WHAT THIS TASK INVOLVES
Copy out the data exactly, leaving the pictures behind.

DATA UNDER STUDY
____

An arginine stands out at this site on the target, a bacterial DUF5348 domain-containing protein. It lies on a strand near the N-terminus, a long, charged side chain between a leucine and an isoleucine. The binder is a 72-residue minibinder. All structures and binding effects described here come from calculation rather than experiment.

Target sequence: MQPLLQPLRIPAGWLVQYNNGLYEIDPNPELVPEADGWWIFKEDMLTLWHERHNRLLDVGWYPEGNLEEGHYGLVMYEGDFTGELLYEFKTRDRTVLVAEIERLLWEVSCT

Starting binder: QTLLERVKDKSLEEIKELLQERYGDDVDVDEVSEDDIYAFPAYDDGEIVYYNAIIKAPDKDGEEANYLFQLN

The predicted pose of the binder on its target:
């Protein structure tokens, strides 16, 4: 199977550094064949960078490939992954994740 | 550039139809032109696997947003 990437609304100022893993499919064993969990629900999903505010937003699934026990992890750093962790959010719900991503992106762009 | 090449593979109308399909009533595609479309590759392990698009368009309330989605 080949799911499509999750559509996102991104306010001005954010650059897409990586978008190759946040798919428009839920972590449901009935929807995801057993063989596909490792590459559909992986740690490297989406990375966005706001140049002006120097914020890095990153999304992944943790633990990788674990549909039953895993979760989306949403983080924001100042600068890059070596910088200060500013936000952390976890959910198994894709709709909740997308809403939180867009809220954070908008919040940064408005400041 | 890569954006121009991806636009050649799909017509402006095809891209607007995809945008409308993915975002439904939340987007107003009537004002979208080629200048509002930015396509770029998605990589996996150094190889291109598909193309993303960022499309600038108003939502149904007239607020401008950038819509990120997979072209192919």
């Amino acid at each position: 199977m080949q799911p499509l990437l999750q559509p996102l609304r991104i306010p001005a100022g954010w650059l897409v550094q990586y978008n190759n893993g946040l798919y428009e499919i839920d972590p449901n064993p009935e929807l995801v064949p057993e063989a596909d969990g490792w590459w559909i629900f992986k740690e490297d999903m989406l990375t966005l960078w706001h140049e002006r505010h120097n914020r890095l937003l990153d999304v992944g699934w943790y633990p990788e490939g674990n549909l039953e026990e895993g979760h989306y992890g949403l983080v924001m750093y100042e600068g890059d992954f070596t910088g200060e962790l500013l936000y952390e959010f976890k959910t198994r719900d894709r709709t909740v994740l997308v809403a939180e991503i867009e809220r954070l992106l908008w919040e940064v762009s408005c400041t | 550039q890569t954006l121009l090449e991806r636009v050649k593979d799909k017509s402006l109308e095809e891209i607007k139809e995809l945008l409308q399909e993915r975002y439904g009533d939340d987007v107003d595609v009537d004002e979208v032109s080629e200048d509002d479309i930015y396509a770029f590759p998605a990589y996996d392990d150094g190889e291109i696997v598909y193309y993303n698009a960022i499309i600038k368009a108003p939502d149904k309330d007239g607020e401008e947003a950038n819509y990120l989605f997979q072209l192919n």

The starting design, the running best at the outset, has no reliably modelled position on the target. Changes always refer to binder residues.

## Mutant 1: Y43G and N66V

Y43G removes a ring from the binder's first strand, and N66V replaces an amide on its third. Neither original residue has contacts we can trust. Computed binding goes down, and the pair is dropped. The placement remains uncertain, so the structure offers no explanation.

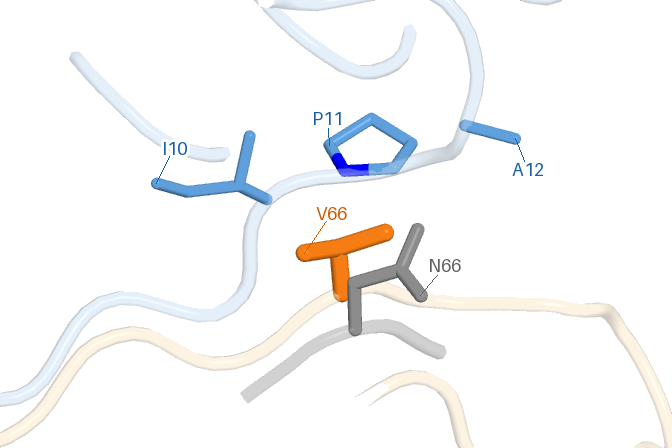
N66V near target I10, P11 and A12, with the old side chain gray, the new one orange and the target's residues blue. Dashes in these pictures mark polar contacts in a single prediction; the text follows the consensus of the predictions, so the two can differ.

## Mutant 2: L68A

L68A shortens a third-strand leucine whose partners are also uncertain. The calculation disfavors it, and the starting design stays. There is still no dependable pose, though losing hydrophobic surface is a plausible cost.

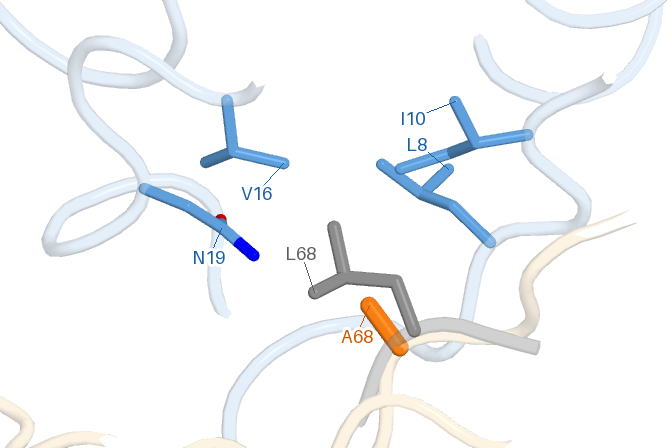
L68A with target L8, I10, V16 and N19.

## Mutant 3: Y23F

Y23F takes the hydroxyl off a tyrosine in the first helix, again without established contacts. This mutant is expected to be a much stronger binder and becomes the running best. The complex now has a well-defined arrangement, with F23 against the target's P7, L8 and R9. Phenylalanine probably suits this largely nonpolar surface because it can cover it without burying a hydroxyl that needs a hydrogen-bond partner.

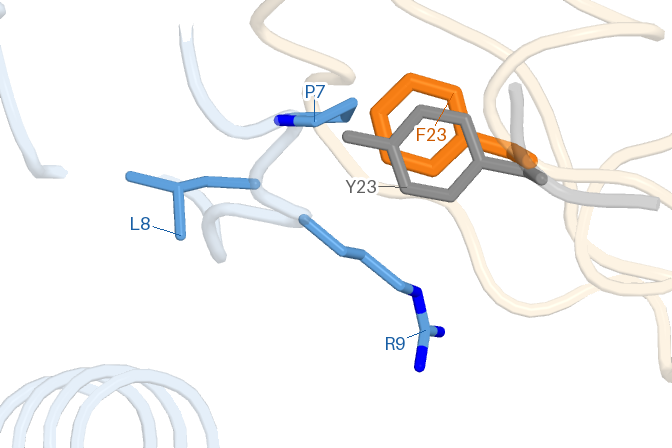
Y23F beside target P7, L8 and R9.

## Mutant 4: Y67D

____

WRITTEN SOLUTION
An arginine stands out at this site on the target, a bacterial DUF5348 domain-containing protein. It lies on a strand near the N-terminus, a long, charged side chain between a leucine and an isoleucine. The binder is a 72-residue minibinder. All structures and binding effects described here come from calculation rather than experiment.

Target sequence: MQPLLQPLRIPAGWLVQYNNGLYEIDPNPELVPEADGWWIFKEDMLTLWHERHNRLLDVGWYPEGNLEEGHYGLVMYEGDFTGELLYEFKTRDRTVLVAEIERLLWEVSCT

Starting binder: QTLLERVKDKSLEEIKELLQERYGDDVDVDEVSEDDIYAFPAYDDGEIVYYNAIIKAPDKDGEEANYLFQLN

The predicted pose of the binder on its target:
């Protein structure tokens, strides 16, 4: 199977550094064949960078490939992954994740 | 550039139809032109696997947003 990437609304100022893993499919064993969990629900999903505010937003699934026990992890750093962790959010719900991503992106762009 | 090449593979109308399909009533595609479309590759392990698009368009309330989605 080949799911499509999750559509996102991104306010001005954010650059897409990586978008190759946040798919428009839920972590449901009935929807995801057993063989596909490792590459559909992986740690490297989406990375966005706001140049002006120097914020890095990153999304992944943790633990990788674990549909039953895993979760989306949403983080924001100042600068890059070596910088200060500013936000952390976890959910198994894709709709909740997308809403939180867009809220954070908008919040940064408005400041 | 890569954006121009991806636009050649799909017509402006095809891209607007995809945008409308993915975002439904939340987007107003009537004002979208080629200048509002930015396509770029998605990589996996150094190889291109598909193309993303960022499309600038108003939502149904007239607020401008950038819509990120997979072209192919």
């Amino acid at each position: 199977m080949q799911p499509l990437l999750q559509p996102l609304r991104i306010p001005a100022g954010w650059l897409v550094q990586y978008n190759n893993g946040l798919y428009e499919i839920d972590p449901n064993p009935e929807l995801v064949p057993e063989a596909d969990g490792w590459w559909i629900f992986k740690e490297d999903m989406l990375t966005l960078w706001h140049e002006r505010h120097n914020r890095l937003l990153d999304v992944g699934w943790y633990p990788e490939g674990n549909l039953e026990e895993g979760h989306y992890g949403l983080v924001m750093y100042e600068g890059d992954f070596t910088g200060e962790l500013l936000y952390e959010f976890k959910t198994r719900d894709r709709t909740v994740l997308v809403a939180e991503i867009e809220r954070l992106l908008w919040e940064v762009s408005c400041t | 550039q890569t954006l121009l090449e991806r636009v050649k593979d799909k017509s402006l109308e095809e891209i607007k139809e995809l945008l409308q399909e993915r975002y439904g009533d939340d987007v107003d595609v009537d004002e979208v032109s080629e200048d509002d479309i930015y396509a770029f590759p998605a990589y996996d392990d150094g190889e291109i696997v598909y193309y993303n698009a960022i499309i600038k368009a108003p939502d149904k309330d007239g607020e401008e947003a950038n819509y990120l989605f997979q072209l192919n």

The starting design, the running best at the outset, has no reliably modelled position on the target. Changes always refer to binder residues.

## Mutant 1: Y43G and N66V

Y43G removes a ring from the binder's first strand, and N66V replaces an amide on its third. Neither original residue has contacts we can trust. Computed binding goes down, and the pair is dropped. The placement remains uncertain, so the structure offers no explanation.

N66V near target I10, P11 and A12, with the old side chain gray, the new one orange and the target's residues blue. Dashes in these pictures mark polar contacts in a single prediction; the text follows the consensus of the predictions, so the two can differ.

## Mutant 2: L68A

L68A shortens a third-strand leucine whose partners are also uncertain. The calculation disfavors it, and the starting design stays. There is still no dependable pose, though losing hydrophobic surface is a plausible cost.

L68A with target L8, I10, V16 and N19.

## Mutant 3: Y23F

Y23F takes the hydroxyl off a tyrosine in the first helix, again without established contacts. This mutant is expected to be a much stronger binder and becomes the running best. The complex now has a well-defined arrangement, with F23 against the target's P7, L8 and R9. Phenylalanine probably suits this largely nonpolar surface because it can cover it without burying a hydroxyl that needs a hydrogen-bond partner.

Y23F beside target P7, L8 and R9.

## Mutant 4: Y67D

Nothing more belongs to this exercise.